Kershaw dice di aver trovato la chiave per capire il meccanismo di funzionamento del regime hitleriano nella frase “lavorare anticipando il Führer”, pronuciata una volta da un ministro prussiano. In pratica, molte decisioni venivano prese prevedendo che cosa avrebbe detto Hitler e conoscendo la sua preferenza per le soluzioni più radicali ed estreme…
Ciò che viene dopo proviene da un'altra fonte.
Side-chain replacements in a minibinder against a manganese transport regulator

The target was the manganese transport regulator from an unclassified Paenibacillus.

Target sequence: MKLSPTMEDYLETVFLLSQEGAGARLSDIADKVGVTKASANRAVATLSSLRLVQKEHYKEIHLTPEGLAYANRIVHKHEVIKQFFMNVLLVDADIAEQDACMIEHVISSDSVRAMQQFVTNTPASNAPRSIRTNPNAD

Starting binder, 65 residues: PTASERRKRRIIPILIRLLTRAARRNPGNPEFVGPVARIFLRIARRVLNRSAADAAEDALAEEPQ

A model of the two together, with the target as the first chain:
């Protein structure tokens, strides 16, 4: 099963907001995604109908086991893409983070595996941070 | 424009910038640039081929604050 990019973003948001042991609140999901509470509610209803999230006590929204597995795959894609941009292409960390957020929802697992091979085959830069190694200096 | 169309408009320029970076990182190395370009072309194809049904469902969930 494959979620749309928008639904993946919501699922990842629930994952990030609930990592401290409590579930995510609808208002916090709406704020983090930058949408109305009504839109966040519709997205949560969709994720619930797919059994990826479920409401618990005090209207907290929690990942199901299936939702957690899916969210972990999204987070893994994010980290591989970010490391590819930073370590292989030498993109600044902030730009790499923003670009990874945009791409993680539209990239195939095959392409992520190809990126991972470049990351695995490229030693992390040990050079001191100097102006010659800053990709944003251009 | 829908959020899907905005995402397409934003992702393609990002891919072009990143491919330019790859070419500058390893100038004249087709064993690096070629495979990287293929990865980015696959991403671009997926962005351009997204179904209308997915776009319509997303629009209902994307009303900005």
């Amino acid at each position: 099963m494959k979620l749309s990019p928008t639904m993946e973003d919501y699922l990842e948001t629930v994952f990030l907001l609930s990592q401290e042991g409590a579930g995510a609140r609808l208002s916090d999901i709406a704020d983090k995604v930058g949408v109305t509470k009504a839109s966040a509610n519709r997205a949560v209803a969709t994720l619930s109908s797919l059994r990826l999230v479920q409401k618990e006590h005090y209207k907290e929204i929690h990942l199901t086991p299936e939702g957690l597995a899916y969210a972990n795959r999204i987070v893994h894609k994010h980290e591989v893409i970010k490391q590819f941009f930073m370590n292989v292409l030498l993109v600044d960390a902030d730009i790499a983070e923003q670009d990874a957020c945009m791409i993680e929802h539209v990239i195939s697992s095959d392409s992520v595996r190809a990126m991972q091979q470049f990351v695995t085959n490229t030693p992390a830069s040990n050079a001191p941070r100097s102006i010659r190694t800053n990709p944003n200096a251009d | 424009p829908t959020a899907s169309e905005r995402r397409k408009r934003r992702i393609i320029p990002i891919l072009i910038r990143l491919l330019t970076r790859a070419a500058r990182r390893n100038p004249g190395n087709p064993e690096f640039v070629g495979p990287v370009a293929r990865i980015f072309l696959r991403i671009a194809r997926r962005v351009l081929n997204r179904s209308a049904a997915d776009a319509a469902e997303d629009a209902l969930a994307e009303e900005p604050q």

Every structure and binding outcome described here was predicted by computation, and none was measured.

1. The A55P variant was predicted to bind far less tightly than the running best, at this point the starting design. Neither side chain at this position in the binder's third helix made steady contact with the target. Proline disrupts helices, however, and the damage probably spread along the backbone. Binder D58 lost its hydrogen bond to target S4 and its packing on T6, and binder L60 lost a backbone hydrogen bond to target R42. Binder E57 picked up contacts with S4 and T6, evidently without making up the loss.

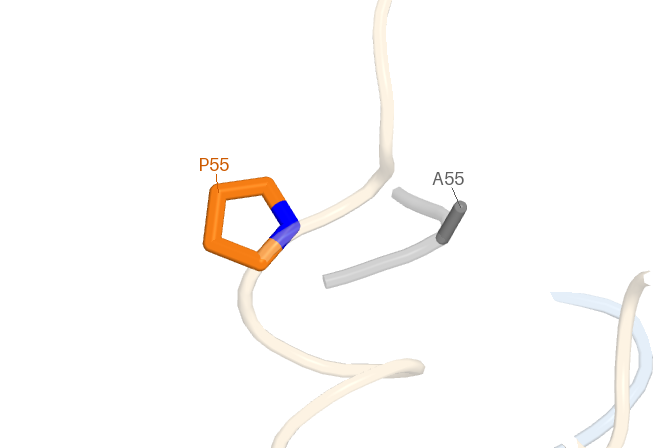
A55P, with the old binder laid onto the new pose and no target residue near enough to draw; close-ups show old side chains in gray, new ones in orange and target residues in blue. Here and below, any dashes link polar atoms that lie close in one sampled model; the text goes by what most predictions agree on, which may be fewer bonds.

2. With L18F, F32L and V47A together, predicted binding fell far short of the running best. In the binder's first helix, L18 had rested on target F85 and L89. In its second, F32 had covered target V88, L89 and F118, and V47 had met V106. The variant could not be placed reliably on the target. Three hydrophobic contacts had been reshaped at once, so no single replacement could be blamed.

“Due anni fa ebbi una lunga conversazione con Kershaw a proposito dei nostri rispettivi approcci. La sua tesi era che il mio libro sia scientificamente corretto ma troppo letterario, che il Terzo Reich sia in realtà molto più noioso di come io l’ho raccontato. Egli diceva invece di voler sempre rimanere ai documenti e alle fonti, senza concedere nulla alla letteratura. Mi sembra ora interessante constatare che la sua tesi, sintetizzata nella frase ‘lavorare anticipando il Führer’, è una tipica formulazione letteraria. La verità è che non esiste un lavoro di storia che non sia letterario. Kershaw sostiene che occorre lavorare solo sulle fonti affidabili, ma come disse una volta il grande storico tedesco del secolo scorso, Johannes Gustav Droysen, “il vero fatto non è nelle fonti” e se si vuole trovare la verità storica occorre usare le fonti, ma aggiungerci intuizione, fantasia, perspicacia. Ecco il lavoro dello storico. Ed ecco la contraddizione di Kershaw, il quale pretende di fare una cosa diversa ma anche lui fa letteratura“.